▸ YOUR GOAL: Work out how many lines in the data below contain "sequence", and state that count with nothing added.

BEGIN RECORDS SUPPLIED

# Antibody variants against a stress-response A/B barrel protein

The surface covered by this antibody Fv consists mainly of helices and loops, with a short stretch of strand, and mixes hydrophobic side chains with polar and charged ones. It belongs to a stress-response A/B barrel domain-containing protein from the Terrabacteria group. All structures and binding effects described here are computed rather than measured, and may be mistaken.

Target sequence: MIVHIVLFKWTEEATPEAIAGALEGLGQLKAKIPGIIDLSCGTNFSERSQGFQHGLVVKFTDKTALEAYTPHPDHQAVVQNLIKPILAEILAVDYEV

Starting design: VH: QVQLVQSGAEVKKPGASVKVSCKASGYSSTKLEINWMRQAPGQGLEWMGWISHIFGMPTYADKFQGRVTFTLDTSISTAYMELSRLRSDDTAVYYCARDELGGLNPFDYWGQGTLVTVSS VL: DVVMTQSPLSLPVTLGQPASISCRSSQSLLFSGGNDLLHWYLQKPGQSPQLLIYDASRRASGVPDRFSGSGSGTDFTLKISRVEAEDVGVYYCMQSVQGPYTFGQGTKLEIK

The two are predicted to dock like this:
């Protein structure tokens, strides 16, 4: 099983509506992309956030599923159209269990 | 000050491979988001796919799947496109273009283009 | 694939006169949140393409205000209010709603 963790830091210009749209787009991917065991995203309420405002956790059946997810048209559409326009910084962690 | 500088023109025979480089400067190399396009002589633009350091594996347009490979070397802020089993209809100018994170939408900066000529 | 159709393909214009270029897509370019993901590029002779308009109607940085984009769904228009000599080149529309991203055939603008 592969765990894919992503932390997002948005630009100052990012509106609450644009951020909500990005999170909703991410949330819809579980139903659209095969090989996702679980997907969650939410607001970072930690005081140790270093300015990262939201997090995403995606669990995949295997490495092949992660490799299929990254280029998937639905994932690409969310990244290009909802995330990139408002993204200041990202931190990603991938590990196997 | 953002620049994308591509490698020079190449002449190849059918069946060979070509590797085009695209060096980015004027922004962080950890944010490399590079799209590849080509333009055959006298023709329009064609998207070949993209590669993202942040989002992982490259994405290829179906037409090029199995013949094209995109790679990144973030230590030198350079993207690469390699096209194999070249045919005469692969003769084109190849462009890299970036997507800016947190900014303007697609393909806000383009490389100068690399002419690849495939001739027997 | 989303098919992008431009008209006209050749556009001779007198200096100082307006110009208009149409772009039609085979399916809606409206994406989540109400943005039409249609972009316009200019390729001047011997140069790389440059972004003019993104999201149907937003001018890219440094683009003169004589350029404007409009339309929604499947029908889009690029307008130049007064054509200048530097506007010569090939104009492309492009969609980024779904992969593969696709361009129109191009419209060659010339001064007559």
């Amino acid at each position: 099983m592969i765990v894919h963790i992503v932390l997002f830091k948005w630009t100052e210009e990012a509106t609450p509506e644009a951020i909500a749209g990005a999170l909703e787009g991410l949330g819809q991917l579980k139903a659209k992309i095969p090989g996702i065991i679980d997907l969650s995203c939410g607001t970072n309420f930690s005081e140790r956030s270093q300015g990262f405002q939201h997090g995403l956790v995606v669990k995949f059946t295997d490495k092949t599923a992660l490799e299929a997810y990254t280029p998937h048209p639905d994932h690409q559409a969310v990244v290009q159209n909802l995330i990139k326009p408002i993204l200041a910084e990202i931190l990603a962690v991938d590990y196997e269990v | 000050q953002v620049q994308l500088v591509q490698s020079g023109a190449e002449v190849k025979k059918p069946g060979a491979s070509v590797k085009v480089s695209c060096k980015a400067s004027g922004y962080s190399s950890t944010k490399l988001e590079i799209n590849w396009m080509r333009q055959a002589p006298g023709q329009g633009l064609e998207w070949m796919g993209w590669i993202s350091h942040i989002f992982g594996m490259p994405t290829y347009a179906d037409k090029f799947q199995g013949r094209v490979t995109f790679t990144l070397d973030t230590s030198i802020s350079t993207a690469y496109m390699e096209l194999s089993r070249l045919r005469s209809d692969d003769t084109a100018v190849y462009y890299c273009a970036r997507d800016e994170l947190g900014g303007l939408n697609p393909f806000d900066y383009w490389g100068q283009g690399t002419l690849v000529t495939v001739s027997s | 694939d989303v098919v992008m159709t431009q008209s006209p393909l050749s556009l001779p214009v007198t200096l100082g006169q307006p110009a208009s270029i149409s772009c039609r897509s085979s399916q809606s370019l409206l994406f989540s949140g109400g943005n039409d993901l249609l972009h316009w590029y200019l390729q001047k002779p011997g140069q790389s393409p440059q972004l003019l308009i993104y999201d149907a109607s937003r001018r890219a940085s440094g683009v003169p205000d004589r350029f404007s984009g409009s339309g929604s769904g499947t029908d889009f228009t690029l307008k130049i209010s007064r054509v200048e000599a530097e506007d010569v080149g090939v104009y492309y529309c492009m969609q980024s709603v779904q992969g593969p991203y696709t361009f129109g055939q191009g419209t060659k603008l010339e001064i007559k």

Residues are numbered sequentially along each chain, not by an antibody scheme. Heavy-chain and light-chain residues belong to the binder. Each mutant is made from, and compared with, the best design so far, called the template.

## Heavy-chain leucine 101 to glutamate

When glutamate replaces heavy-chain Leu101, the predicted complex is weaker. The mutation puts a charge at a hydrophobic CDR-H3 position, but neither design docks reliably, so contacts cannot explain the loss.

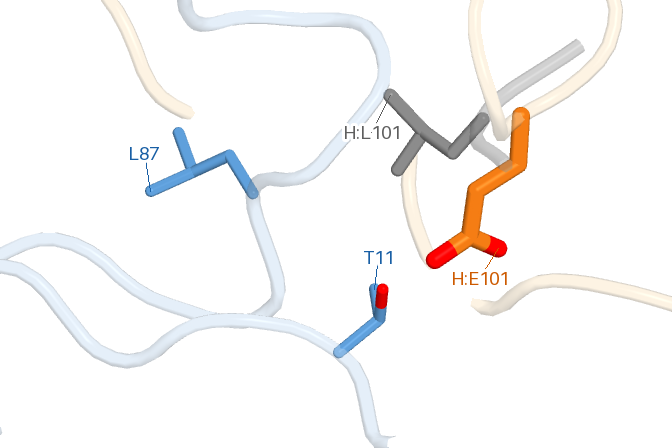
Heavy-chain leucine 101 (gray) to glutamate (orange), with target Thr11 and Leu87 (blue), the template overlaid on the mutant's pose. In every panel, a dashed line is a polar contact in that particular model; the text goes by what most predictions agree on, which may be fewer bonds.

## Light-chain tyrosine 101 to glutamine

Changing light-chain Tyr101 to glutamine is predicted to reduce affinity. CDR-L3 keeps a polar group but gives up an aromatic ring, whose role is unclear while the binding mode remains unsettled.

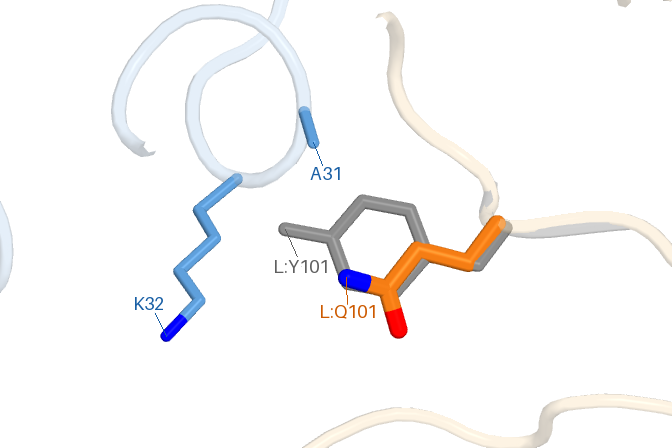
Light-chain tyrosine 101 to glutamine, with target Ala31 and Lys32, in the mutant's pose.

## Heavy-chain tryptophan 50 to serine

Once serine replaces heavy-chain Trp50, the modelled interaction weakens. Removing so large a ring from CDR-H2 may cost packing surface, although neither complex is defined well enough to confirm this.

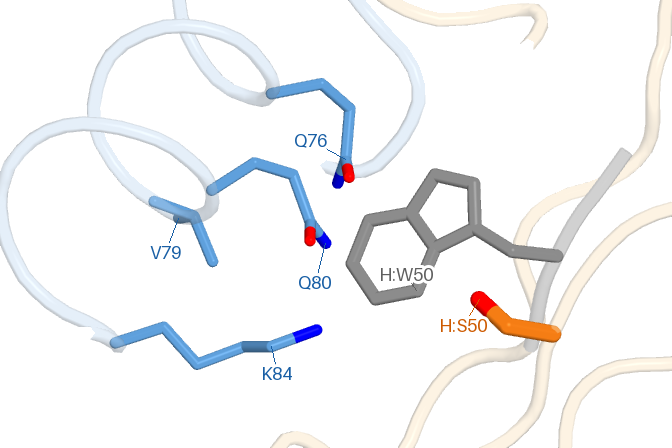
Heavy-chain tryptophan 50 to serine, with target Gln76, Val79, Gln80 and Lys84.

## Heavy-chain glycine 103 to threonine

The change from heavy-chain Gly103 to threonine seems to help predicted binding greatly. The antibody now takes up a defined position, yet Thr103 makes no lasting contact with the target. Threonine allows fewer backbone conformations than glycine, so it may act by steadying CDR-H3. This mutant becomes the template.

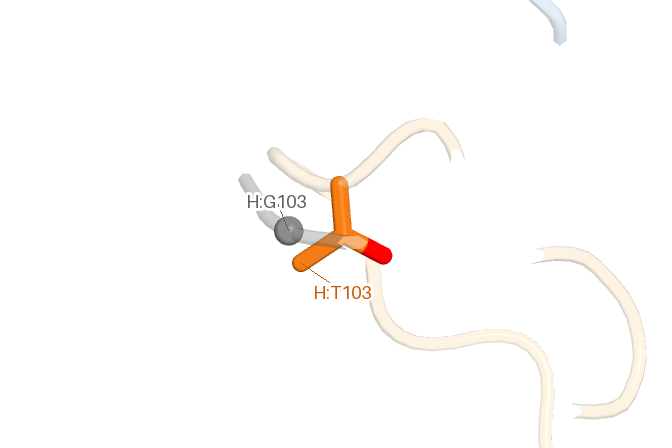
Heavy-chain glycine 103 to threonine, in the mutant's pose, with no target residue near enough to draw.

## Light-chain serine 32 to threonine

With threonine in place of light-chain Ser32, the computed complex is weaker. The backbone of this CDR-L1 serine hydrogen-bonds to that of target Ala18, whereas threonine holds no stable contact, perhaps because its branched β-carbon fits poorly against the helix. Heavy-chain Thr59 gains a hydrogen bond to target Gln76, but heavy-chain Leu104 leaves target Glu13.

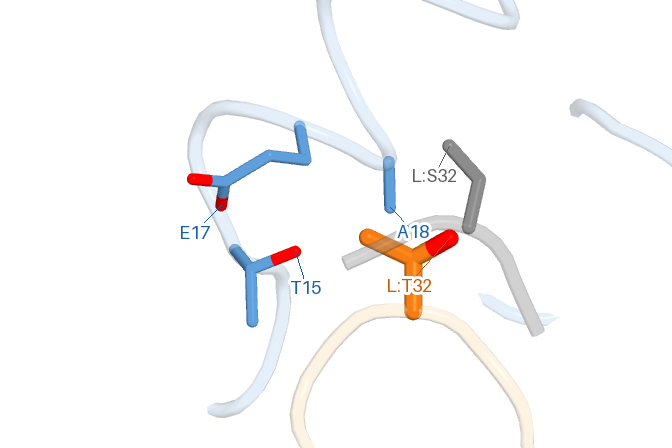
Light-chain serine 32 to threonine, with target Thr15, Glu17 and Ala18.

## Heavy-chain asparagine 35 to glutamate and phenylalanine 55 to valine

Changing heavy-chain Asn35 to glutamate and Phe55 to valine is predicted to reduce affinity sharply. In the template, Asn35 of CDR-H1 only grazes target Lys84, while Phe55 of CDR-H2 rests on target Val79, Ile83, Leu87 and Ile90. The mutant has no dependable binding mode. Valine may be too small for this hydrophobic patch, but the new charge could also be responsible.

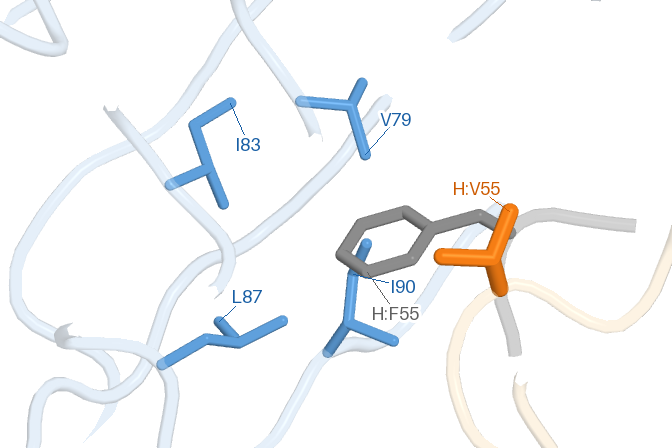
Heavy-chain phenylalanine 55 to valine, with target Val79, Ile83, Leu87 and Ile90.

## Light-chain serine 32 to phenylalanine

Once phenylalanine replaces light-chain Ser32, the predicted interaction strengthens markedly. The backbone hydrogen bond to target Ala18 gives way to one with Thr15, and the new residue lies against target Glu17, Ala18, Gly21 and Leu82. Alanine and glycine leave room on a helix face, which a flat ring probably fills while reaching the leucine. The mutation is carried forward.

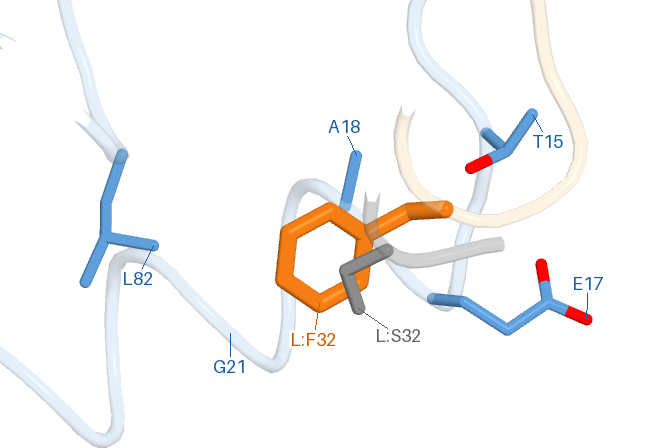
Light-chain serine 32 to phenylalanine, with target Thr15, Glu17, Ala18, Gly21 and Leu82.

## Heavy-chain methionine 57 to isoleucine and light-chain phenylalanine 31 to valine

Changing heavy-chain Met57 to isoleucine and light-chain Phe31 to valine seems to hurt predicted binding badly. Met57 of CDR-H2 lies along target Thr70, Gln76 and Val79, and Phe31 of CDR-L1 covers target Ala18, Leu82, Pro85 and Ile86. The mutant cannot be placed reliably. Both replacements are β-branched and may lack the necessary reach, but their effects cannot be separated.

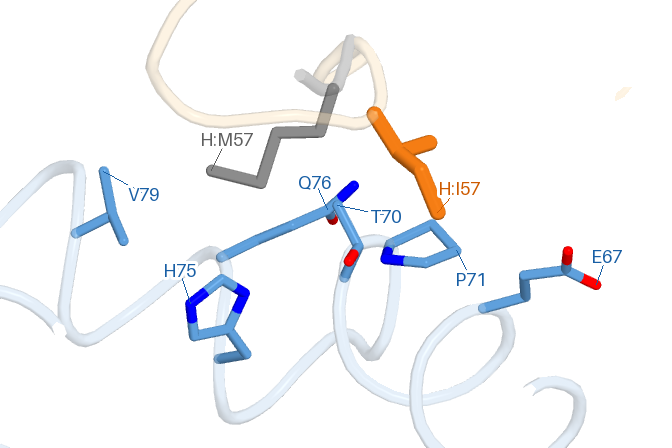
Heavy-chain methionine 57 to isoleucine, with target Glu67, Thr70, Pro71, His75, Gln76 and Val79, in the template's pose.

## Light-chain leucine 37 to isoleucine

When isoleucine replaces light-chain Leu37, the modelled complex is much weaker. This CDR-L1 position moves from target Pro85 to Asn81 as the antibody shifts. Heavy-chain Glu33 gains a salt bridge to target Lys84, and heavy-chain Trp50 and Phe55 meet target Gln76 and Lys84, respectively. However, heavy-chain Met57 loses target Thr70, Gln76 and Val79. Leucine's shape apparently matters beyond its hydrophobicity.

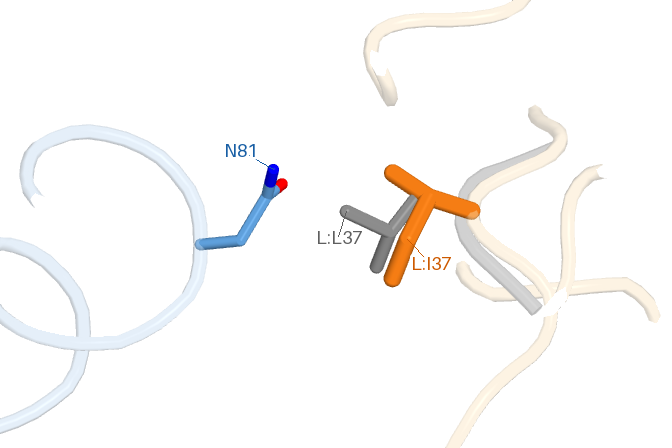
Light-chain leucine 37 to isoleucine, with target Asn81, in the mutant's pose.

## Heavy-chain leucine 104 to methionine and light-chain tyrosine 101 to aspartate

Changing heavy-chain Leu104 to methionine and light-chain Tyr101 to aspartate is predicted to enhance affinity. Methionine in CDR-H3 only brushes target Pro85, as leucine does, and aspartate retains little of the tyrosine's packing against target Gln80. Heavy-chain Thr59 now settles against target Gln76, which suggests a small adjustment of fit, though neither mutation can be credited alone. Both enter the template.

END RECORDS SUPPLIED
BEGIN RECORDS SUPPLIED

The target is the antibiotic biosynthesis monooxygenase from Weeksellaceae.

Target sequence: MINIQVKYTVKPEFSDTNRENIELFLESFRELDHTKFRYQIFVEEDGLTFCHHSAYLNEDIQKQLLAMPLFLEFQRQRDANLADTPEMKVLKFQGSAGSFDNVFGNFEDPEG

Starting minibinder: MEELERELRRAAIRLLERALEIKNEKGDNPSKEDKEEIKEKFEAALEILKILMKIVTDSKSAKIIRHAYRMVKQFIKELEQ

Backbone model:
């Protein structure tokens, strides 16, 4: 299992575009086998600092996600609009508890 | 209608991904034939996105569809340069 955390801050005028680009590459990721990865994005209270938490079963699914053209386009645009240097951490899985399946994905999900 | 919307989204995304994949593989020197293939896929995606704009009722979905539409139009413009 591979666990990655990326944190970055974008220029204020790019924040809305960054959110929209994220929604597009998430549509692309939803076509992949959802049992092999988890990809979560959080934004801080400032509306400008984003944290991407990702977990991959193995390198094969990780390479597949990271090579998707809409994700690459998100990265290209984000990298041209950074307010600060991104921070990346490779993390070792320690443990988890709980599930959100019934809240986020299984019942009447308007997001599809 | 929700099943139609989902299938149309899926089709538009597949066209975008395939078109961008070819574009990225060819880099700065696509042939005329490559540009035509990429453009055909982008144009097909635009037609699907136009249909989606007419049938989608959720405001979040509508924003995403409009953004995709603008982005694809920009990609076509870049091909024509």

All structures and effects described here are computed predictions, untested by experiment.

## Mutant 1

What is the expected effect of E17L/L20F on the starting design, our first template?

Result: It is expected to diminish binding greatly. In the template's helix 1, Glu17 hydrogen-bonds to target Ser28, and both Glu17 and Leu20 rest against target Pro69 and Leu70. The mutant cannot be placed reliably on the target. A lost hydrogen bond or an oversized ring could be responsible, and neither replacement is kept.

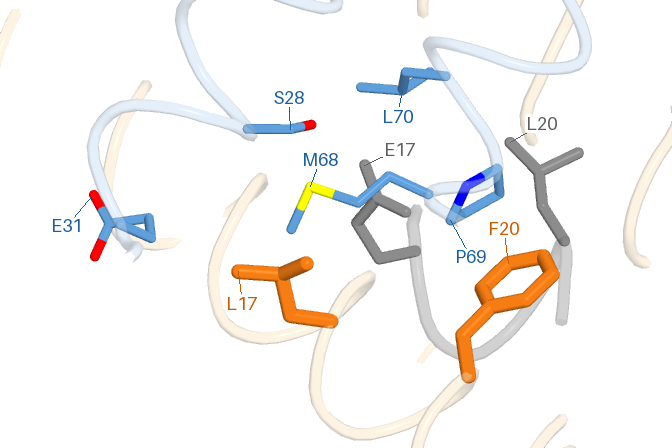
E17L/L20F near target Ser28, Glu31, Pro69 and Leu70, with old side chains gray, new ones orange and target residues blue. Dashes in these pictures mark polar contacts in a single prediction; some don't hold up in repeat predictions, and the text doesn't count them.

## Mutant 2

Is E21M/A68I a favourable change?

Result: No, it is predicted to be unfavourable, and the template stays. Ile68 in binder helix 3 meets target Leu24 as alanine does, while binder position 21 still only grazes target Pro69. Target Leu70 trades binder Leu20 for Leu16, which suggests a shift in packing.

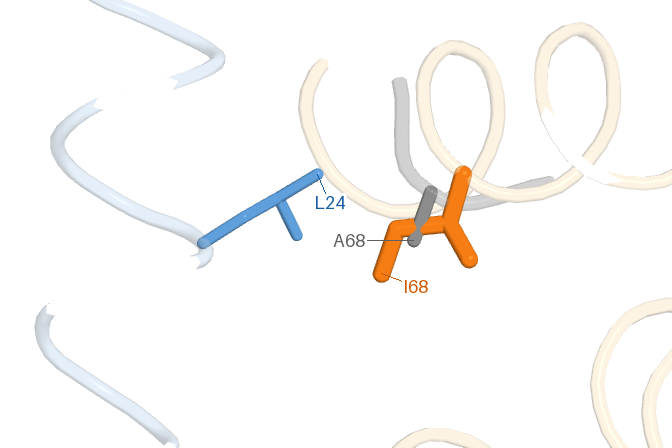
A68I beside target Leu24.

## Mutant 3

END RECORDS SUPPLIED

▸ EXPECTED OUTPUT: 2